Data extracted from a collection:

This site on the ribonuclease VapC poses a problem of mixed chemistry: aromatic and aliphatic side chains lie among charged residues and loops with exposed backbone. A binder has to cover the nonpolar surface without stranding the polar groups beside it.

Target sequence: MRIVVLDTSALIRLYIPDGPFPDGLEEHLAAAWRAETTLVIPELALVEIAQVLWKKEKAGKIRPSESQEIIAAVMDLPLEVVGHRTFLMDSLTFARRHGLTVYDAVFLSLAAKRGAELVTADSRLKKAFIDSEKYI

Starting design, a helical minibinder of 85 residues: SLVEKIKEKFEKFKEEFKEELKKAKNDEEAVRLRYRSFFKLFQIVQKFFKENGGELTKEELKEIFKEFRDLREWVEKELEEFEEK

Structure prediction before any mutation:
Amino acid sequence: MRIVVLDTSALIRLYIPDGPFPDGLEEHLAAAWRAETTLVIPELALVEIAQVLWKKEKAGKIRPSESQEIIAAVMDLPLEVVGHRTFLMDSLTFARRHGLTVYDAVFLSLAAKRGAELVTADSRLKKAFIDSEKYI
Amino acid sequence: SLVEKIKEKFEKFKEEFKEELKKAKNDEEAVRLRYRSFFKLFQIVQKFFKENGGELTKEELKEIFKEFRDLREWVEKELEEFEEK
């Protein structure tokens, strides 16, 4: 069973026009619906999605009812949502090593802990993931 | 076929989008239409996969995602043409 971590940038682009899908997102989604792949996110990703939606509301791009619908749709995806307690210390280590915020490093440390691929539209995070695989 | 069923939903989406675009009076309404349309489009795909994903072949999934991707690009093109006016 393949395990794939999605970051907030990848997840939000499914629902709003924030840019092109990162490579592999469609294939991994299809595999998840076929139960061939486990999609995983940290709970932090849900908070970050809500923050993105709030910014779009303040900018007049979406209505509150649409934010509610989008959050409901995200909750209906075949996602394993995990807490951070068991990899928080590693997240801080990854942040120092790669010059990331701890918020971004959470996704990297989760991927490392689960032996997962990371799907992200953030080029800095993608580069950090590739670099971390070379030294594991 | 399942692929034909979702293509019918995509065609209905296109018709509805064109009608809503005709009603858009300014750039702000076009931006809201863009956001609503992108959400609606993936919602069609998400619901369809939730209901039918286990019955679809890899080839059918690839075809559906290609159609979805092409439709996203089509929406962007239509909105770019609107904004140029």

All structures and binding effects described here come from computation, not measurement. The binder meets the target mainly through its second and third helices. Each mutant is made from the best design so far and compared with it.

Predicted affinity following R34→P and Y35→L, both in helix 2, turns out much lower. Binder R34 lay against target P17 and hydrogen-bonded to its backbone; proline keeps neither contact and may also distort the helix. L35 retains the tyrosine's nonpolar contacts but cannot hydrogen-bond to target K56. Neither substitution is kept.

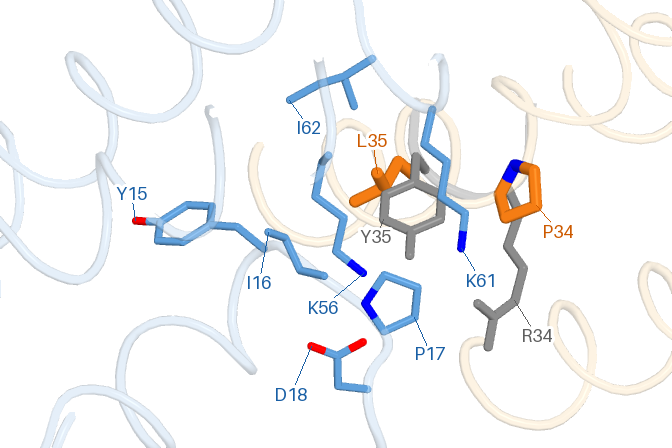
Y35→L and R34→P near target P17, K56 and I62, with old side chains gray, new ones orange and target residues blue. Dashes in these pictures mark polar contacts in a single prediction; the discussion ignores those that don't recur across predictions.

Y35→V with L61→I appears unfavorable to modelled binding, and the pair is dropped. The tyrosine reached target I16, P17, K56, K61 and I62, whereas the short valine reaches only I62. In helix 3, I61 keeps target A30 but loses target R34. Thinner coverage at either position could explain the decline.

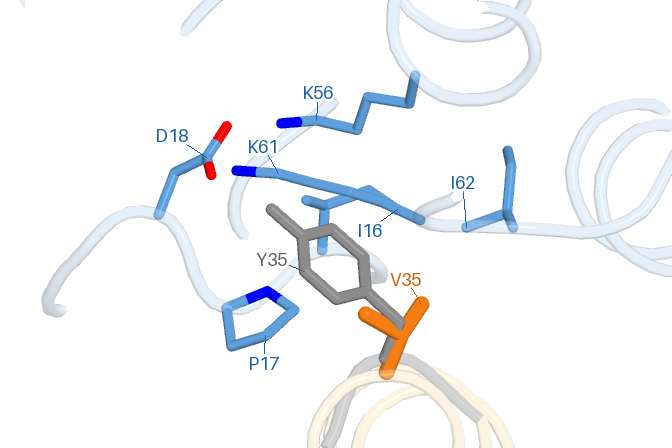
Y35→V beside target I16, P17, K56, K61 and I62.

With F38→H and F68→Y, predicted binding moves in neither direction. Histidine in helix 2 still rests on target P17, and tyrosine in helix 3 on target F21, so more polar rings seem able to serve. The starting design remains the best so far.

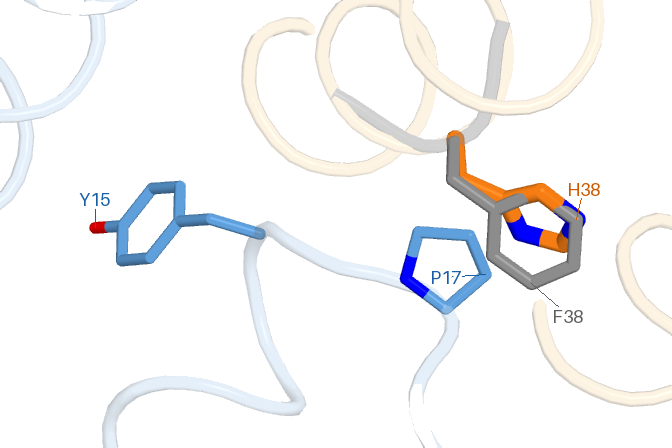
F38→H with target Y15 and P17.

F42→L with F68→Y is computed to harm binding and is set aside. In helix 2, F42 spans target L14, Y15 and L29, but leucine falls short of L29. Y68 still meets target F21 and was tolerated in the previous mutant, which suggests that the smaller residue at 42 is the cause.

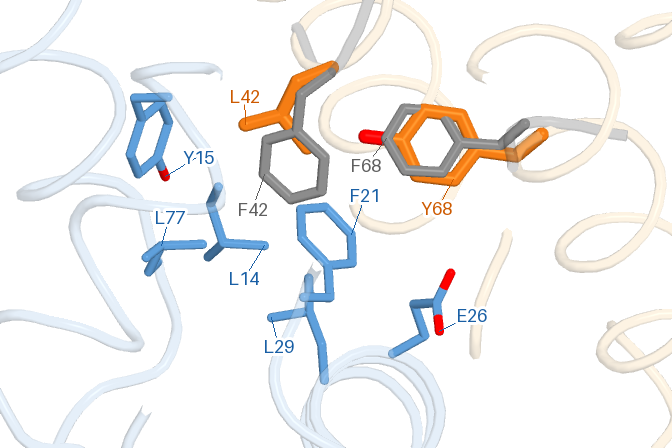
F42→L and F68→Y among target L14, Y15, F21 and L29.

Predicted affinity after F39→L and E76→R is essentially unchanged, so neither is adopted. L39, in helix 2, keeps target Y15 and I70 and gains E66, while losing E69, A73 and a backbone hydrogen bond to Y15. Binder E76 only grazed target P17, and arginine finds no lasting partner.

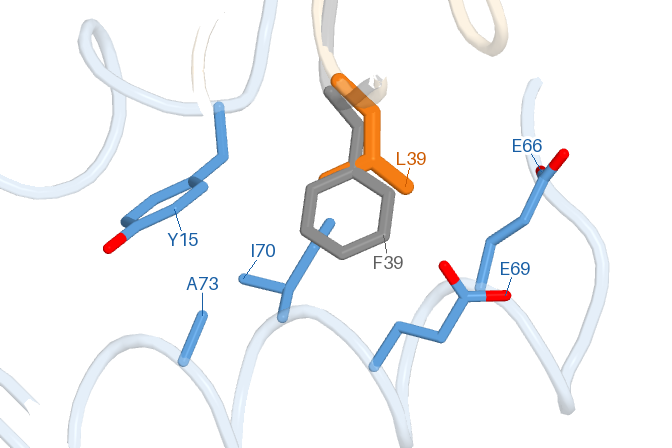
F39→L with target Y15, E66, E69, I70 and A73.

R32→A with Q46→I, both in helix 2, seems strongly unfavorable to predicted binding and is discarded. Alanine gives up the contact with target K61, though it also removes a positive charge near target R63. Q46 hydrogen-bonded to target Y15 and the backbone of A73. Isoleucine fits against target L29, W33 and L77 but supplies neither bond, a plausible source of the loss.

INSTRUCTIONS TO FOLLOW: In the entries above, find the line with "F38→H with target Y15 and P17." and the line with "F39→L with target Y15, E66, E69, I70 and A73.". Write out exactly those two lines and every line between them, pictures excluded.

WRITTEN SOLUTION:
F38→H with target Y15 and P17.

F42→L with F68→Y is computed to harm binding and is set aside. In helix 2, F42 spans target L14, Y15 and L29, but leucine falls short of L29. Y68 still meets target F21 and was tolerated in the previous mutant, which suggests that the smaller residue at 42 is the cause.

F42→L and F68→Y among target L14, Y15, F21 and L29.

Predicted affinity after F39→L and E76→R is essentially unchanged, so neither is adopted. L39, in helix 2, keeps target Y15 and I70 and gains E66, while losing E69, A73 and a backbone hydrogen bond to Y15. Binder E76 only grazed target P17, and arginine finds no lasting partner.

F39→L with target Y15, E66, E69, I70 and A73.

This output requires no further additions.